▸ **Records from a collection**:
_ _ _ _
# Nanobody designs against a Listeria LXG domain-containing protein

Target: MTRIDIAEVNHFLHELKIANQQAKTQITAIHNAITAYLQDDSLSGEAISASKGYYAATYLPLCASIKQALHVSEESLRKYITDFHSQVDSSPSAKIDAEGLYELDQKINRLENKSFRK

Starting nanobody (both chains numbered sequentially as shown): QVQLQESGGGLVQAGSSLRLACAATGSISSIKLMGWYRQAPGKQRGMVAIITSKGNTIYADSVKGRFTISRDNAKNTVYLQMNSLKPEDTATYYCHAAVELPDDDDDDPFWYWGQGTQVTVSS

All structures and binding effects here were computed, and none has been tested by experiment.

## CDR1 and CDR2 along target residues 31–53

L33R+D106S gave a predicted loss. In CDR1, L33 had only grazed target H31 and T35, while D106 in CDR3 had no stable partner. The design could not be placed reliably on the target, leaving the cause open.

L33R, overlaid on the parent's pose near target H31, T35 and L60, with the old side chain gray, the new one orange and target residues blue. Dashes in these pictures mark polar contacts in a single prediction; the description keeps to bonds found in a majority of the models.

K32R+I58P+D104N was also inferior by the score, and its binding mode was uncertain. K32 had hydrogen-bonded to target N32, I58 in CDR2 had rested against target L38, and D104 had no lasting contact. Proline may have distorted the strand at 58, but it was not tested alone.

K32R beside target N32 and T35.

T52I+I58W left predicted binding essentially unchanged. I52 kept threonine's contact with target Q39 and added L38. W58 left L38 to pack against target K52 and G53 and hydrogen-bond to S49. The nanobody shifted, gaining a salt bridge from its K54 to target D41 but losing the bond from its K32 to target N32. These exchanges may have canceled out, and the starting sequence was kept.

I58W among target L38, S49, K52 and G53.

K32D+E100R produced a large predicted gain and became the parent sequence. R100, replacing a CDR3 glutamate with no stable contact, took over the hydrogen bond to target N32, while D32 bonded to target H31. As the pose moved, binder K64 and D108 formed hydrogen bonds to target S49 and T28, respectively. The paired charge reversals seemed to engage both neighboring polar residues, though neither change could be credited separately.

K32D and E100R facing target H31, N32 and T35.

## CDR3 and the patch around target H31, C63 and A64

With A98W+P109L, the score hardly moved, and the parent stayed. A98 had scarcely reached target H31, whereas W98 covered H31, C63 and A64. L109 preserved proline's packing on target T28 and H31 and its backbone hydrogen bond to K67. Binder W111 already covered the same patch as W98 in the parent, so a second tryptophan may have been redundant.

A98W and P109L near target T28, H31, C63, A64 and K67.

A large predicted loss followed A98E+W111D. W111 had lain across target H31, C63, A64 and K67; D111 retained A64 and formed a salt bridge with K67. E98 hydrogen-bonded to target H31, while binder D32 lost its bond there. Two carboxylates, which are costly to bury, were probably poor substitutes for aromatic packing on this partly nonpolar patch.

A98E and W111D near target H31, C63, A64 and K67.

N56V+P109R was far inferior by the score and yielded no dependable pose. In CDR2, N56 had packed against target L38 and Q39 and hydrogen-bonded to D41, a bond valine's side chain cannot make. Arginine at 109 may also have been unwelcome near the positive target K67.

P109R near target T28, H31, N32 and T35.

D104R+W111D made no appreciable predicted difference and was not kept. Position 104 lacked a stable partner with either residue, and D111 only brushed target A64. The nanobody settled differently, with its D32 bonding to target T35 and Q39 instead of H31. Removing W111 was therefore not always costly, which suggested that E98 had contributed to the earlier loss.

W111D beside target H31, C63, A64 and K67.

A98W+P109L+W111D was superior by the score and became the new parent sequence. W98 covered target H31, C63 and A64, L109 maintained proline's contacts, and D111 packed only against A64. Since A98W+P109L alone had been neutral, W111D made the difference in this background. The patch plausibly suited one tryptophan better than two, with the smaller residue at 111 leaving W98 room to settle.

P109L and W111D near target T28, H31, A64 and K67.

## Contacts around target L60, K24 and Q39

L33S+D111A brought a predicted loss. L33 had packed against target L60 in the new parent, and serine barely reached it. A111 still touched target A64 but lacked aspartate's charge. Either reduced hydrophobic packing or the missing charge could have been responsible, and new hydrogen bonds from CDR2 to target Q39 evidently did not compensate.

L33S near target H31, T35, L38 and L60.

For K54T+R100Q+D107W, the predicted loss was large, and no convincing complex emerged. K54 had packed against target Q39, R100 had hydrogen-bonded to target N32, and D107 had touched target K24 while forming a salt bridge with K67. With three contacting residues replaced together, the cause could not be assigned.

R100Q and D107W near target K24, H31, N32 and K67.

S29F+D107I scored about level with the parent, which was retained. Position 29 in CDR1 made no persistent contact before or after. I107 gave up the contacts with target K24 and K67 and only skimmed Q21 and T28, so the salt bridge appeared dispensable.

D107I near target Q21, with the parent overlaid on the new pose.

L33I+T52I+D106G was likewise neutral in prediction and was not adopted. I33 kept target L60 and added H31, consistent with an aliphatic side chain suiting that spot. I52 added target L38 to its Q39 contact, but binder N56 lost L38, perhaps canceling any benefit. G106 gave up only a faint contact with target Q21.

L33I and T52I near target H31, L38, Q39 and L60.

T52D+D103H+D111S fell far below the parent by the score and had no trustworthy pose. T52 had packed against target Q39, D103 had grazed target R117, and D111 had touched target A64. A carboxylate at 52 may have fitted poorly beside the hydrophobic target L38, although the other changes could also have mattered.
_ _ _ _
▸ **Your objective**:
Search the entries for the word "tryptophan", then copy every line in which it is found.

▸ **Written reply**:
With A98W+P109L, the score hardly moved, and the parent stayed. A98 had scarcely reached target H31, whereas W98 covered H31, C63 and A64. L109 preserved proline's packing on target T28 and H31 and its backbone hydrogen bond to K67. Binder W111 already covered the same patch as W98 in the parent, so a second tryptophan may have been redundant.
A98W+P109L+W111D was superior by the score and became the new parent sequence. W98 covered target H31, C63 and A64, L109 maintained proline's contacts, and D111 packed only against A64. Since A98W+P109L alone had been neutral, W111D made the difference in this background. The patch plausibly suited one tryptophan better than two, with the smaller residue at 111 leaving W98 room to settle.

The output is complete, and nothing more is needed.